• WORK TO COMPLETE:
When the line with "H:S52N beside Asp66 and Glu69." turns up below, begin repeating exactly, and carry on through the line with "## H:S52K, H:L56K and H:R104N"; no pictures go into the copy.

• RECORD EXCERPTS:
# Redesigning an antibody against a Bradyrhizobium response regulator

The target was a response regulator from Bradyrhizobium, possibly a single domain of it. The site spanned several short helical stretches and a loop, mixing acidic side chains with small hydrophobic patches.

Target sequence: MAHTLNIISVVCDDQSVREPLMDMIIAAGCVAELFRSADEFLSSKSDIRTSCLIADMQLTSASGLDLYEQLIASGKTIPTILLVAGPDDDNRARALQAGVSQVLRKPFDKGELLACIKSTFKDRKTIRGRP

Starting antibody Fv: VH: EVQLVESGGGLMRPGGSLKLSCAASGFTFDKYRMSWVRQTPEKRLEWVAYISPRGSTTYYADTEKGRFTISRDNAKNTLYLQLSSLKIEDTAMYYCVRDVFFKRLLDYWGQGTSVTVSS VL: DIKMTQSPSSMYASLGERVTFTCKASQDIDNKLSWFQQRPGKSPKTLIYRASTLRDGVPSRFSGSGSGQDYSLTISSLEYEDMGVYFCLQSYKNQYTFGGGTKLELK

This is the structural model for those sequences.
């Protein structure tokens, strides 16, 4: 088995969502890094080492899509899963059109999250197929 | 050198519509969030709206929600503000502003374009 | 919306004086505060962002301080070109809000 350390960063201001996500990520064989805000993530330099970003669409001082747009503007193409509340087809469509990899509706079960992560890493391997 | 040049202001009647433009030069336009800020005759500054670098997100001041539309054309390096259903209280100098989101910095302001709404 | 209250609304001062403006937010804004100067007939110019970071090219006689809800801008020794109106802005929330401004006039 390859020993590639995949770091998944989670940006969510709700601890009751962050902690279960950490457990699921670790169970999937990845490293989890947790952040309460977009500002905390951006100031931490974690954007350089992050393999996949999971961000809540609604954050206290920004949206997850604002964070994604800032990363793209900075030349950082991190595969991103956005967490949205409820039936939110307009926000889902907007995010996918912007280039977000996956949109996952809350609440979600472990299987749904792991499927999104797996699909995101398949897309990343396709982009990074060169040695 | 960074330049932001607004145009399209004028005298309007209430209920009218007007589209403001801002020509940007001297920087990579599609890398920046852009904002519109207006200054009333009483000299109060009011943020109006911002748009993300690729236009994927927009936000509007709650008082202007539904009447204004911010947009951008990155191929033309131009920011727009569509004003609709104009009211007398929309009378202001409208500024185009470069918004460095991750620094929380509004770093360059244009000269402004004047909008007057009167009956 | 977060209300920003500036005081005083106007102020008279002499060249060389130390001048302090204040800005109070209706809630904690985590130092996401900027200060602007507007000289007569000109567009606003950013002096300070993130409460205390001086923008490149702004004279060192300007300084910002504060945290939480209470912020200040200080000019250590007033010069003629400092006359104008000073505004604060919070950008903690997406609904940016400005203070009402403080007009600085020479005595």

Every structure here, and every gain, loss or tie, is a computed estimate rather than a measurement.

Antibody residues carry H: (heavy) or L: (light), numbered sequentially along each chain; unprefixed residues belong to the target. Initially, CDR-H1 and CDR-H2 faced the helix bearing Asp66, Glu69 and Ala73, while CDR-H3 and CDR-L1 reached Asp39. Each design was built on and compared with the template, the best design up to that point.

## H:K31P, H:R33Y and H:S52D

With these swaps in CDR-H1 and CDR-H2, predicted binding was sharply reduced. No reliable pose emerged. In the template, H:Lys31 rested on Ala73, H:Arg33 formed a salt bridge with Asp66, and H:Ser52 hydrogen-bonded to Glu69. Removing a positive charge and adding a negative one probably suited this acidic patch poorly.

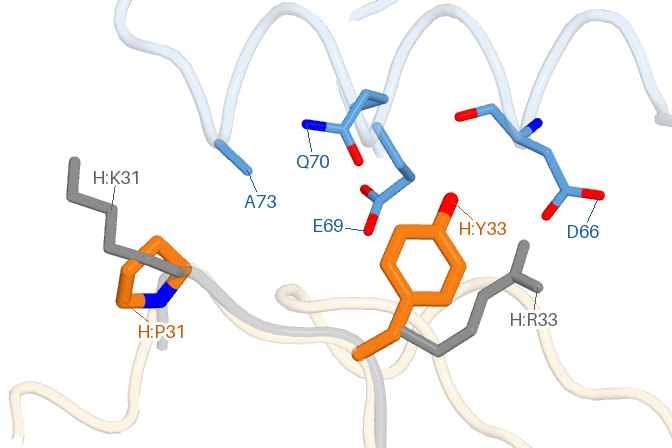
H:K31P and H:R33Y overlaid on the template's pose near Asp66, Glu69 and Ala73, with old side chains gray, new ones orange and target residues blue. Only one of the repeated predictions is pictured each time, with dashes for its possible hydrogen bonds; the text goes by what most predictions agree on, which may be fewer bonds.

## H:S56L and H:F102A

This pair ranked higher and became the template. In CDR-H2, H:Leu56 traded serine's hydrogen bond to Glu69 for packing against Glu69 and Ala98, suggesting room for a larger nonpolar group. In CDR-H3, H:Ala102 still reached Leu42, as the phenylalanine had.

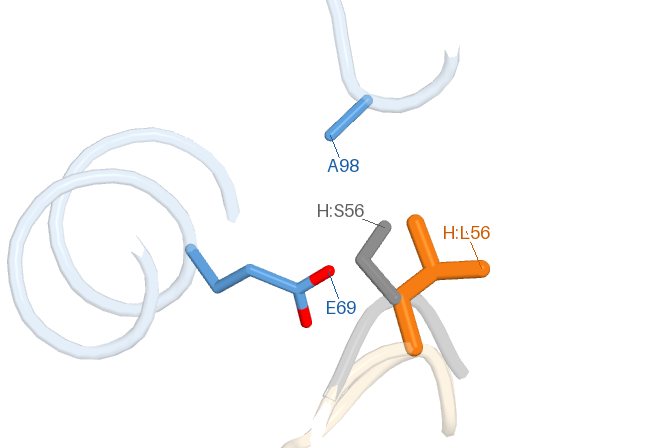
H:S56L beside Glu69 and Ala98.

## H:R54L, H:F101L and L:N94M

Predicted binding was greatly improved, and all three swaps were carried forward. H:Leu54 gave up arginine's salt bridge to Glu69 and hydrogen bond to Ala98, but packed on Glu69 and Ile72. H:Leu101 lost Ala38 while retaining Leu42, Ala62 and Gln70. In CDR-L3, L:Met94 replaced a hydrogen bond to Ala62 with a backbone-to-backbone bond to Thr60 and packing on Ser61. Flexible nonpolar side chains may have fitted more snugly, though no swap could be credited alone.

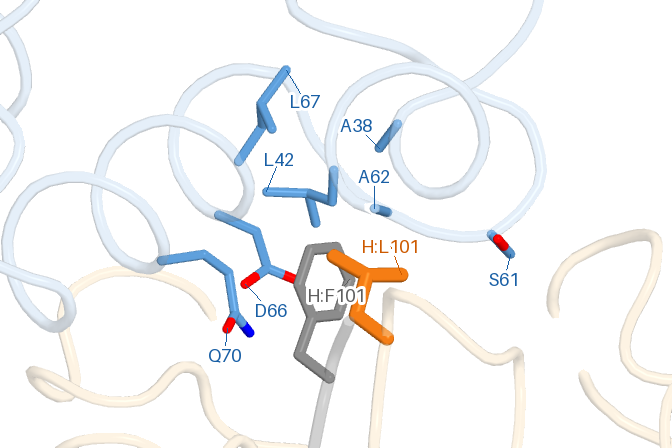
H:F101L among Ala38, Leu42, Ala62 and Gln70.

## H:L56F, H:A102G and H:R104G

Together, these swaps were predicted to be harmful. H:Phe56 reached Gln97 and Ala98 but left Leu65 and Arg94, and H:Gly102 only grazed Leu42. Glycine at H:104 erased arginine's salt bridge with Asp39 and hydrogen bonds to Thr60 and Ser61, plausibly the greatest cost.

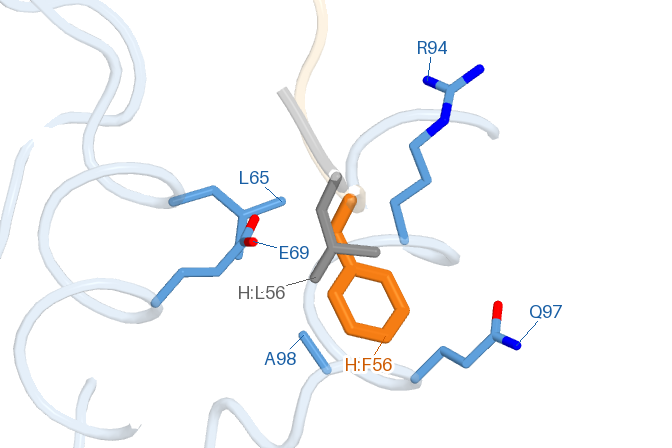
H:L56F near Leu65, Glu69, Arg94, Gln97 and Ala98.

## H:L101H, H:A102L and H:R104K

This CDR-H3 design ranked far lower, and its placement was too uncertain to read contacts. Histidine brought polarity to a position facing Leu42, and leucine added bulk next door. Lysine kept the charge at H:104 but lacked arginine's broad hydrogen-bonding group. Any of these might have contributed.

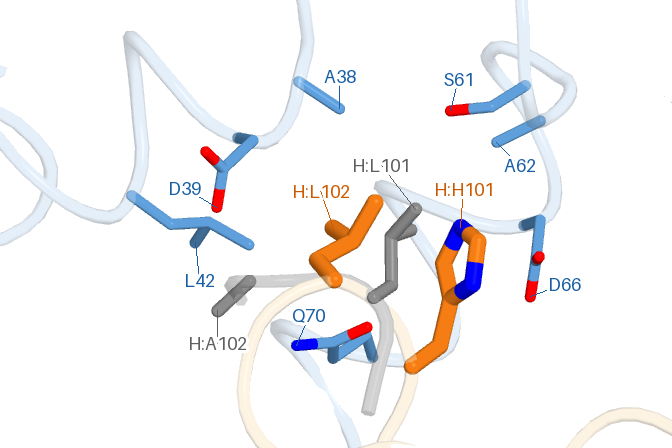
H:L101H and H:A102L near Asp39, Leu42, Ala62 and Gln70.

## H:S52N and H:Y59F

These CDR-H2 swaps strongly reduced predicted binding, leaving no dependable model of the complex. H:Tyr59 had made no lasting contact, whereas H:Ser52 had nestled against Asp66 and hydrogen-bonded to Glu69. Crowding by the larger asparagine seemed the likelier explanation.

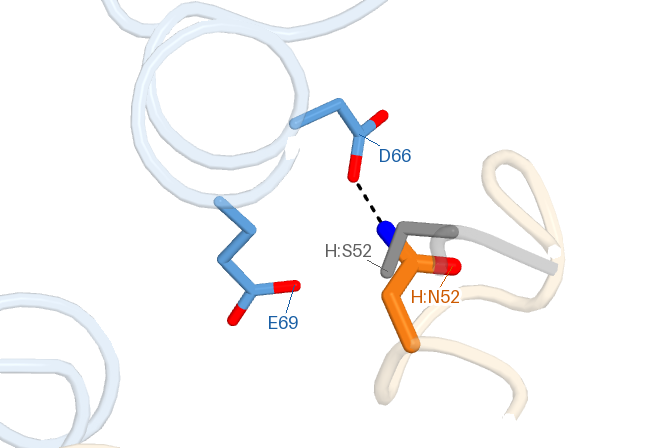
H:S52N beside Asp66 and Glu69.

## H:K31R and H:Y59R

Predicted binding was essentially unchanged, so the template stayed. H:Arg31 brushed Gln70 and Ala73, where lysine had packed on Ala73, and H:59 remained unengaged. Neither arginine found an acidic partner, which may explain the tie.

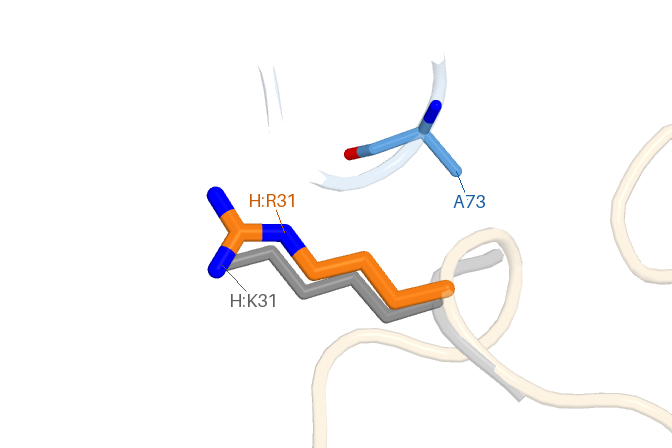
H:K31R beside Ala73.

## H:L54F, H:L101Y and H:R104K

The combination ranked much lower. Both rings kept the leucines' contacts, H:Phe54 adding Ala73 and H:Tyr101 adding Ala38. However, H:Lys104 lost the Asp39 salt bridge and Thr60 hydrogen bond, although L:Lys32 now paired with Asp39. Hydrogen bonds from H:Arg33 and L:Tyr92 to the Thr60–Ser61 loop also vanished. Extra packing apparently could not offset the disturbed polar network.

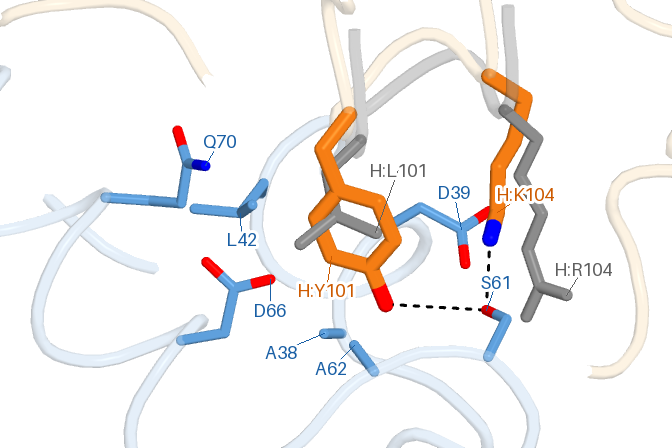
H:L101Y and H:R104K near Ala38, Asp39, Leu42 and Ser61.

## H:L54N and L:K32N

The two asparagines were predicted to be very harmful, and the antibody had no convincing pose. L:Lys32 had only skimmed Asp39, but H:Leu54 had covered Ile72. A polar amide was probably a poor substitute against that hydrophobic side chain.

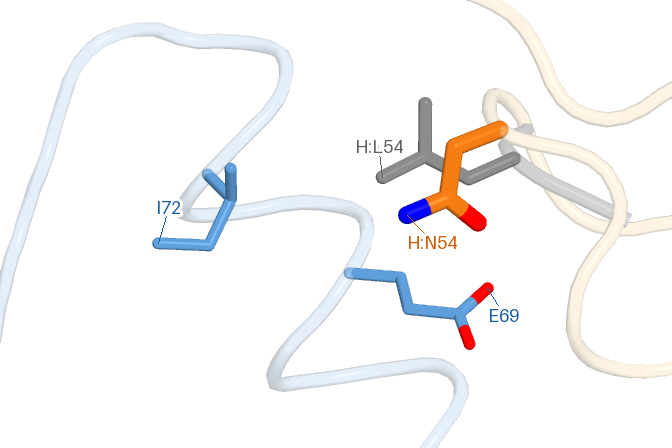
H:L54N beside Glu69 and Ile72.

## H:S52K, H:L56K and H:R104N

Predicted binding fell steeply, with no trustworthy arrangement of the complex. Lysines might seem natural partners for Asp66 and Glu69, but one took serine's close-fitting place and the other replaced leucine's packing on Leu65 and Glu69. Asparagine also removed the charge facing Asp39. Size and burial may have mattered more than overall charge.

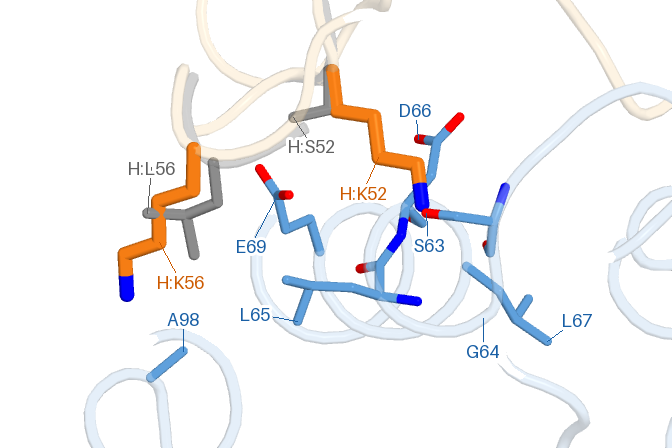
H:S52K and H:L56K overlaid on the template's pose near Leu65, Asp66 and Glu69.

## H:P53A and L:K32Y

• ANSWER BOX:
H:S52N beside Asp66 and Glu69.

## H:K31R and H:Y59R

Predicted binding was essentially unchanged, so the template stayed. H:Arg31 brushed Gln70 and Ala73, where lysine had packed on Ala73, and H:59 remained unengaged. Neither arginine found an acidic partner, which may explain the tie.

H:K31R beside Ala73.

## H:L54F, H:L101Y and H:R104K

The combination ranked much lower. Both rings kept the leucines' contacts, H:Phe54 adding Ala73 and H:Tyr101 adding Ala38. However, H:Lys104 lost the Asp39 salt bridge and Thr60 hydrogen bond, although L:Lys32 now paired with Asp39. Hydrogen bonds from H:Arg33 and L:Tyr92 to the Thr60–Ser61 loop also vanished. Extra packing apparently could not offset the disturbed polar network.

H:L101Y and H:R104K near Ala38, Asp39, Leu42 and Ser61.

## H:L54N and L:K32N

The two asparagines were predicted to be very harmful, and the antibody had no convincing pose. L:Lys32 had only skimmed Asp39, but H:Leu54 had covered Ile72. A polar amide was probably a poor substitute against that hydrophobic side chain.

H:L54N beside Glu69 and Ile72.

## H:S52K, H:L56K and H:R104N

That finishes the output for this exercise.